[[ DATA FOR THE TASK open ]]

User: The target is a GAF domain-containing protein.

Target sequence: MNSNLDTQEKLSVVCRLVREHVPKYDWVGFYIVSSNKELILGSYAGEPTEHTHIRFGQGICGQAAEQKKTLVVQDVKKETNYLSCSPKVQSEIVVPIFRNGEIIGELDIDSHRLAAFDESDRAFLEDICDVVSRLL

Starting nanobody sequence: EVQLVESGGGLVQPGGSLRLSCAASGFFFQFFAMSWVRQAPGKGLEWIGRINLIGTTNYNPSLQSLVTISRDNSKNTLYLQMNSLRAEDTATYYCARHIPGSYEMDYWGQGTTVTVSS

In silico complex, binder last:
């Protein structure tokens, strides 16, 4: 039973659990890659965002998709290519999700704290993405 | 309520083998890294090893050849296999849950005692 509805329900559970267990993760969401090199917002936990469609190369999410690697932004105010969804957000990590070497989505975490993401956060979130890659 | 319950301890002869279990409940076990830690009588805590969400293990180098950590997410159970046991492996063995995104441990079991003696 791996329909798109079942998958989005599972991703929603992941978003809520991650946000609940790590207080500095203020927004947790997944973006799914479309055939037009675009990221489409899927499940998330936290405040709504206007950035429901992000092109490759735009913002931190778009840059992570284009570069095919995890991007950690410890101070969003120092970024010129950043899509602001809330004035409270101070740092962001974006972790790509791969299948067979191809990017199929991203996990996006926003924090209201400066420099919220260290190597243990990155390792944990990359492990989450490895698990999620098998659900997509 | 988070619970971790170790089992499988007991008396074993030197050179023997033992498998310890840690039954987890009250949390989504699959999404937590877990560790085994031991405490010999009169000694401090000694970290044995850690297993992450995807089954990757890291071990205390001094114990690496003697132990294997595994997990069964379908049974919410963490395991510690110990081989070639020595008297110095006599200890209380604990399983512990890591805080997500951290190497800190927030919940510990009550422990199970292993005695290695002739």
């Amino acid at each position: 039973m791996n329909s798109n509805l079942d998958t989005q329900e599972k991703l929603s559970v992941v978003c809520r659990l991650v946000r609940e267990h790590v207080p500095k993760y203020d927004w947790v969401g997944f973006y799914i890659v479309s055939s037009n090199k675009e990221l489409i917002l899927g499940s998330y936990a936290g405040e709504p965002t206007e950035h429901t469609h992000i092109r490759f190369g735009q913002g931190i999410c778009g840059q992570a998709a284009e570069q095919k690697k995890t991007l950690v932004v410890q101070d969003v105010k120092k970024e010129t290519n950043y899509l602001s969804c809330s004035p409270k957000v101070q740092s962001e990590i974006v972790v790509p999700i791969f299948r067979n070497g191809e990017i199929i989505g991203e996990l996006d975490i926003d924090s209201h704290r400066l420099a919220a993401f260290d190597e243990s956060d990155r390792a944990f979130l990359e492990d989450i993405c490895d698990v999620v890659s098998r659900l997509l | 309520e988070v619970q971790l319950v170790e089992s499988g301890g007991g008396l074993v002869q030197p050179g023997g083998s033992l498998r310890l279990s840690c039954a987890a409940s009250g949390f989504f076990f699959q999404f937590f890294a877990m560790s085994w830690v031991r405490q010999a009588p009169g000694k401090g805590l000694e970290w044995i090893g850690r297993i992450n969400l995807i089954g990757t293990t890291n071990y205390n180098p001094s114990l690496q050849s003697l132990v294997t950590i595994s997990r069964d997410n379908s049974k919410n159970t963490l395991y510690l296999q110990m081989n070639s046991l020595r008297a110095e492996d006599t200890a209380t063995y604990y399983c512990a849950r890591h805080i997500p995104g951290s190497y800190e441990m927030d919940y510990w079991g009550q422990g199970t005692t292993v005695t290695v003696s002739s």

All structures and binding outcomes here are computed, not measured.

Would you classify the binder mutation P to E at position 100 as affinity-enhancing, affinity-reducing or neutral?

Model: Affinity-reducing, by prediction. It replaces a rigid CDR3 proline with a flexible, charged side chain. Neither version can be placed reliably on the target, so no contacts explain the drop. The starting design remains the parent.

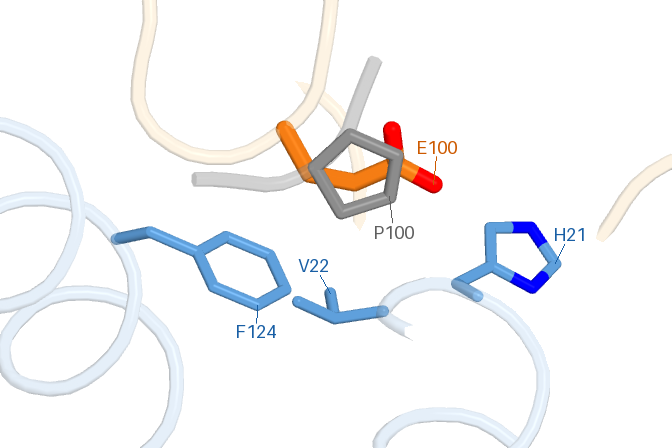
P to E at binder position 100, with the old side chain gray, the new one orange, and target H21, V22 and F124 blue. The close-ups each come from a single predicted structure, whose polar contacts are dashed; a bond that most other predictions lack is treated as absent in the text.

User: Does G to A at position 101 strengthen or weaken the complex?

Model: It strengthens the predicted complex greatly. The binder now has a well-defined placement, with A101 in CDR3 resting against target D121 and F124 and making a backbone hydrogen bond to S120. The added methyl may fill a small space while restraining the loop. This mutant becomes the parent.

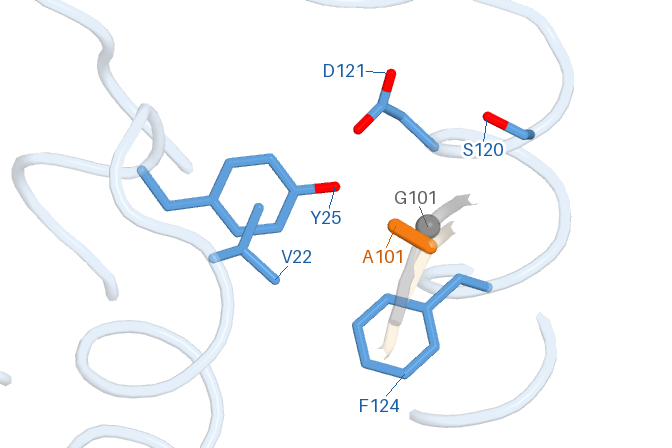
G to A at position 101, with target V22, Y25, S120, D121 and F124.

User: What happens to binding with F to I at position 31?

[[ DATA FOR THE TASK closed ]]

WHAT THIS TASK INVOLVES. Output the records exactly as they appear, skipping any pictures.

ANSWER SECTION.
User: The target is a GAF domain-containing protein.

Target sequence: MNSNLDTQEKLSVVCRLVREHVPKYDWVGFYIVSSNKELILGSYAGEPTEHTHIRFGQGICGQAAEQKKTLVVQDVKKETNYLSCSPKVQSEIVVPIFRNGEIIGELDIDSHRLAAFDESDRAFLEDICDVVSRLL

Starting nanobody sequence: EVQLVESGGGLVQPGGSLRLSCAASGFFFQFFAMSWVRQAPGKGLEWIGRINLIGTTNYNPSLQSLVTISRDNSKNTLYLQMNSLRAEDTATYYCARHIPGSYEMDYWGQGTTVTVSS

In silico complex, binder last:
């Protein structure tokens, strides 16, 4: 039973659990890659965002998709290519999700704290993405 | 309520083998890294090893050849296999849950005692 509805329900559970267990993760969401090199917002936990469609190369999410690697932004105010969804957000990590070497989505975490993401956060979130890659 | 319950301890002869279990409940076990830690009588805590969400293990180098950590997410159970046991492996063995995104441990079991003696 791996329909798109079942998958989005599972991703929603992941978003809520991650946000609940790590207080500095203020927004947790997944973006799914479309055939037009675009990221489409899927499940998330936290405040709504206007950035429901992000092109490759735009913002931190778009840059992570284009570069095919995890991007950690410890101070969003120092970024010129950043899509602001809330004035409270101070740092962001974006972790790509791969299948067979191809990017199929991203996990996006926003924090209201400066420099919220260290190597243990990155390792944990990359492990989450490895698990999620098998659900997509 | 988070619970971790170790089992499988007991008396074993030197050179023997033992498998310890840690039954987890009250949390989504699959999404937590877990560790085994031991405490010999009169000694401090000694970290044995850690297993992450995807089954990757890291071990205390001094114990690496003697132990294997595994997990069964379908049974919410963490395991510690110990081989070639020595008297110095006599200890209380604990399983512990890591805080997500951290190497800190927030919940510990009550422990199970292993005695290695002739």
């Amino acid at each position: 039973m791996n329909s798109n509805l079942d998958t989005q329900e599972k991703l929603s559970v992941v978003c809520r659990l991650v946000r609940e267990h790590v207080p500095k993760y203020d927004w947790v969401g997944f973006y799914i890659v479309s055939s037009n090199k675009e990221l489409i917002l899927g499940s998330y936990a936290g405040e709504p965002t206007e950035h429901t469609h992000i092109r490759f190369g735009q913002g931190i999410c778009g840059q992570a998709a284009e570069q095919k690697k995890t991007l950690v932004v410890q101070d969003v105010k120092k970024e010129t290519n950043y899509l602001s969804c809330s004035p409270k957000v101070q740092s962001e990590i974006v972790v790509p999700i791969f299948r067979n070497g191809e990017i199929i989505g991203e996990l996006d975490i926003d924090s209201h704290r400066l420099a919220a993401f260290d190597e243990s956060d990155r390792a944990f979130l990359e492990d989450i993405c490895d698990v999620v890659s098998r659900l997509l | 309520e988070v619970q971790l319950v170790e089992s499988g301890g007991g008396l074993v002869q030197p050179g023997g083998s033992l498998r310890l279990s840690c039954a987890a409940s009250g949390f989504f076990f699959q999404f937590f890294a877990m560790s085994w830690v031991r405490q010999a009588p009169g000694k401090g805590l000694e970290w044995i090893g850690r297993i992450n969400l995807i089954g990757t293990t890291n071990y205390n180098p001094s114990l690496q050849s003697l132990v294997t950590i595994s997990r069964d997410n379908s049974k919410n159970t963490l395991y510690l296999q110990m081989n070639s046991l020595r008297a110095e492996d006599t200890a209380t063995y604990y399983c512990a849950r890591h805080i997500p995104g951290s190497y800190e441990m927030d919940y510990w079991g009550q422990g199970t005692t292993v005695t290695v003696s002739s």

All structures and binding outcomes here are computed, not measured.

Would you classify the binder mutation P to E at position 100 as affinity-enhancing, affinity-reducing or neutral?

Model: Affinity-reducing, by prediction. It replaces a rigid CDR3 proline with a flexible, charged side chain. Neither version can be placed reliably on the target, so no contacts explain the drop. The starting design remains the parent.

P to E at binder position 100, with the old side chain gray, the new one orange, and target H21, V22 and F124 blue. The close-ups each come from a single predicted structure, whose polar contacts are dashed; a bond that most other predictions lack is treated as absent in the text.

User: Does G to A at position 101 strengthen or weaken the complex?

Model: It strengthens the predicted complex greatly. The binder now has a well-defined placement, with A101 in CDR3 resting against target D121 and F124 and making a backbone hydrogen bond to S120. The added methyl may fill a small space while restraining the loop. This mutant becomes the parent.

G to A at position 101, with target V22, Y25, S120, D121 and F124.

User: What happens to binding with F to I at position 31?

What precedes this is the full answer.